**What the task requires**: Would you reproduce exactly the lines below from the one holding "## Mutant 9" through the one holding "Carrying this pair, the", inclusive, and no others?

**Records shown**:
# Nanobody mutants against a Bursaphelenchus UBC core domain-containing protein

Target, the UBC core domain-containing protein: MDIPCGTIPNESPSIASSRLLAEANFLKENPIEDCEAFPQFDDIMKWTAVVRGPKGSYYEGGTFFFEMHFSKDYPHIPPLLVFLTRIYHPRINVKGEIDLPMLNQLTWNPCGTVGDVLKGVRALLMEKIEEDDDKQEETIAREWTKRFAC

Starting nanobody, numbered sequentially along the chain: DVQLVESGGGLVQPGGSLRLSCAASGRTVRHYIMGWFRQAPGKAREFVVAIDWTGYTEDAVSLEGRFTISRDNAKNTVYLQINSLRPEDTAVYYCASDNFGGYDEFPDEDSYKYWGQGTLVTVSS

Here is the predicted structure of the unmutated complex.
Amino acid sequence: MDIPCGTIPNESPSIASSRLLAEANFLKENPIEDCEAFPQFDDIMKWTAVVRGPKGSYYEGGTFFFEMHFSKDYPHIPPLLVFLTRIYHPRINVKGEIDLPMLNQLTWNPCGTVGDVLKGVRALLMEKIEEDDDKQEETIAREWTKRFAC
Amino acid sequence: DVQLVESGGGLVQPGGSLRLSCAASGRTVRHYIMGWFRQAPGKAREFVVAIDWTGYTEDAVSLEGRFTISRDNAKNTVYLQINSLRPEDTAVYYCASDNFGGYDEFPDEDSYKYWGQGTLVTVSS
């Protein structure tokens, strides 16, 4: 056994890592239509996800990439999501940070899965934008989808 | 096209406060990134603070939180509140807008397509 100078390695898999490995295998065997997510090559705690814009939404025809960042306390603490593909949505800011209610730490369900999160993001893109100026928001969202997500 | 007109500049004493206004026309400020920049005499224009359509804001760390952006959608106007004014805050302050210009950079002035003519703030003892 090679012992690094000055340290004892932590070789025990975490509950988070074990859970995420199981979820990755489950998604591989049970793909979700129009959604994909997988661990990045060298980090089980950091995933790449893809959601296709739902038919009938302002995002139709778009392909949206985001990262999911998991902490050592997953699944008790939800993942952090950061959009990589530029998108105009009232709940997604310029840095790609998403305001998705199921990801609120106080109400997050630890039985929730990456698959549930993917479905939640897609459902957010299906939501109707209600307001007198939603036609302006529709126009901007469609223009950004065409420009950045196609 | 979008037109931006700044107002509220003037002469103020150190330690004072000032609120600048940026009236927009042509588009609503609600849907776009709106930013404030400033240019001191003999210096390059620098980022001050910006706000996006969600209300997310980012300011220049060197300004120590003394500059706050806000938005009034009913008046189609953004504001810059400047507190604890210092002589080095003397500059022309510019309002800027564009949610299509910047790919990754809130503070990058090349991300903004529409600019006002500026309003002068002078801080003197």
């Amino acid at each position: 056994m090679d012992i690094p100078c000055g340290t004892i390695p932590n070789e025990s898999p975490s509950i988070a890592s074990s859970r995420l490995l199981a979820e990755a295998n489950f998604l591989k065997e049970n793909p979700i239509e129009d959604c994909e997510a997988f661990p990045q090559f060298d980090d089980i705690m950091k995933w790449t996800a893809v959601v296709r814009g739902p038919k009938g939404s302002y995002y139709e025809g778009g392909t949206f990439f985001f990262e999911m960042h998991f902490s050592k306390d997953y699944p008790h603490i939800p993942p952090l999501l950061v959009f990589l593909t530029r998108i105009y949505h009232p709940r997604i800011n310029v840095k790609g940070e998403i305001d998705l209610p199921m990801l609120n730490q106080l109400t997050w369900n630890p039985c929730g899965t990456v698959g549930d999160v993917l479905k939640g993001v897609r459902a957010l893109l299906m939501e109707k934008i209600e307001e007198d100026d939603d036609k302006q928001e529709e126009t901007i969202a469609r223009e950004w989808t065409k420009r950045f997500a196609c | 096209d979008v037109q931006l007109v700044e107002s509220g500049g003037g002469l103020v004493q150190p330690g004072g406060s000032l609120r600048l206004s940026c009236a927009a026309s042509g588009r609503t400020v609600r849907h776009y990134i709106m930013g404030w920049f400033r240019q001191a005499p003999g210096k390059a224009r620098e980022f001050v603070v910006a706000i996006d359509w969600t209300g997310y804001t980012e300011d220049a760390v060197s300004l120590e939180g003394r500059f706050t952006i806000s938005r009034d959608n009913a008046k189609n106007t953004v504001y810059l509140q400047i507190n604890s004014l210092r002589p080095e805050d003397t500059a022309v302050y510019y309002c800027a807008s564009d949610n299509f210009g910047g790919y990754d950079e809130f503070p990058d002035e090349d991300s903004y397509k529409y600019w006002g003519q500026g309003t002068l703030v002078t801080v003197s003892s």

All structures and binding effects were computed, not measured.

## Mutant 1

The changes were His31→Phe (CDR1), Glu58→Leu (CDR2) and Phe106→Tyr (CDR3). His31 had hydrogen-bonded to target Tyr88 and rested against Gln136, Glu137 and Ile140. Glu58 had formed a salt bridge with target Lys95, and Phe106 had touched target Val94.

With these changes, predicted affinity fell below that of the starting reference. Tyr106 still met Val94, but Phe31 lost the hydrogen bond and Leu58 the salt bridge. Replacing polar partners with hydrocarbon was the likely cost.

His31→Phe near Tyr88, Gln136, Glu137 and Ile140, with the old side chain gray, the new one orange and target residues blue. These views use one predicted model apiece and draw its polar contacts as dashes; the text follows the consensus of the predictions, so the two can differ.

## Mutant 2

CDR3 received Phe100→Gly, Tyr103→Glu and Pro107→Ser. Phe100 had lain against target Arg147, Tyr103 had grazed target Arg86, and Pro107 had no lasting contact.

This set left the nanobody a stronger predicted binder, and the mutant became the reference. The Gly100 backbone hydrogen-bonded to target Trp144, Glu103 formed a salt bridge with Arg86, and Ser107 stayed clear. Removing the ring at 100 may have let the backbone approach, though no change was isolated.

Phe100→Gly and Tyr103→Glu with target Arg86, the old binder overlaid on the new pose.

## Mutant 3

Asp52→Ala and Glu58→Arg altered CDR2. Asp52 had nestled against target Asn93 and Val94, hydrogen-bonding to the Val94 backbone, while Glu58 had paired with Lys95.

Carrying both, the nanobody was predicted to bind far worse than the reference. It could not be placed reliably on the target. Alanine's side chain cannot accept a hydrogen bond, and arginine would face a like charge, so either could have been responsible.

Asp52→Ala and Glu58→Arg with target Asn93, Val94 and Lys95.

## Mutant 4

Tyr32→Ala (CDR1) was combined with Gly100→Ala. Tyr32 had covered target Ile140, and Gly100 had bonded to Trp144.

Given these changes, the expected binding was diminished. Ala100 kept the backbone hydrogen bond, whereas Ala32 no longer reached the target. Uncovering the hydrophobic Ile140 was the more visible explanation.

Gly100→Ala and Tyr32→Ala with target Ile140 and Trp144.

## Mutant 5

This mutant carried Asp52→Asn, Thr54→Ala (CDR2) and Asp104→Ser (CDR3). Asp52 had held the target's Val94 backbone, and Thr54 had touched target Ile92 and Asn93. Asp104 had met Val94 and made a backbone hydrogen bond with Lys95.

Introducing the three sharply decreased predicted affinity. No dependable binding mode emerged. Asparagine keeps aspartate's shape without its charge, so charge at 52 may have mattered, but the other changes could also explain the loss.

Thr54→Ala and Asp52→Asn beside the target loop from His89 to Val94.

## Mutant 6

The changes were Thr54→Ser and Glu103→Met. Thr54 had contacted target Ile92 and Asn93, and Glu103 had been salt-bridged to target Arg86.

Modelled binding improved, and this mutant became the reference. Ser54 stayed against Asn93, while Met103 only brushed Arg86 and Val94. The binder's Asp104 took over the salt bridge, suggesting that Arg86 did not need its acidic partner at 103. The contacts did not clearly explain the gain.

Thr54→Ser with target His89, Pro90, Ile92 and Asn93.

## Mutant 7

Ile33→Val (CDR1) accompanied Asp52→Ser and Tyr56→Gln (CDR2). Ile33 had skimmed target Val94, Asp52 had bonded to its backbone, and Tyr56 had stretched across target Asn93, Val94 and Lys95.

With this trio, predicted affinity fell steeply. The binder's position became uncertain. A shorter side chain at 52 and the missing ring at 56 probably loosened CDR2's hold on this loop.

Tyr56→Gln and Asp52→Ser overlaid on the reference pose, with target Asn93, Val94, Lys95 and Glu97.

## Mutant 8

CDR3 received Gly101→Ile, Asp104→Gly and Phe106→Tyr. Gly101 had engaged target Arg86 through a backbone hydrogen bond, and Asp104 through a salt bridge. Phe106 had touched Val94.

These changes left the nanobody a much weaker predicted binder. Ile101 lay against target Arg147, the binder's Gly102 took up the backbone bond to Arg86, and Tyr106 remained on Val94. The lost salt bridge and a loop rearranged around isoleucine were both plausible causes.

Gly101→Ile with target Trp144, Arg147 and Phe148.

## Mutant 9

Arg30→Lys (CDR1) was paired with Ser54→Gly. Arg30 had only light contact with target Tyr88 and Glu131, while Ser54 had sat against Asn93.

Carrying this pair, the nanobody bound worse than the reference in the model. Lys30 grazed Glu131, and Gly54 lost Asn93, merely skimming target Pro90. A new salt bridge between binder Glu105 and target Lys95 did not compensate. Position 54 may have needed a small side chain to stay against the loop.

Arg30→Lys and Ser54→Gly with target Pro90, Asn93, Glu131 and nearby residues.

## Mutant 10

**The completed task**:
## Mutant 9

Arg30→Lys (CDR1) was paired with Ser54→Gly. Arg30 had only light contact with target Tyr88 and Glu131, while Ser54 had sat against Asn93.

Carrying this pair, the nanobody bound worse than the reference in the model. Lys30 grazed Glu131, and Gly54 lost Asn93, merely skimming target Pro90. A new salt bridge between binder Glu105 and target Lys95 did not compensate. Position 54 may have needed a small side chain to stay against the loop.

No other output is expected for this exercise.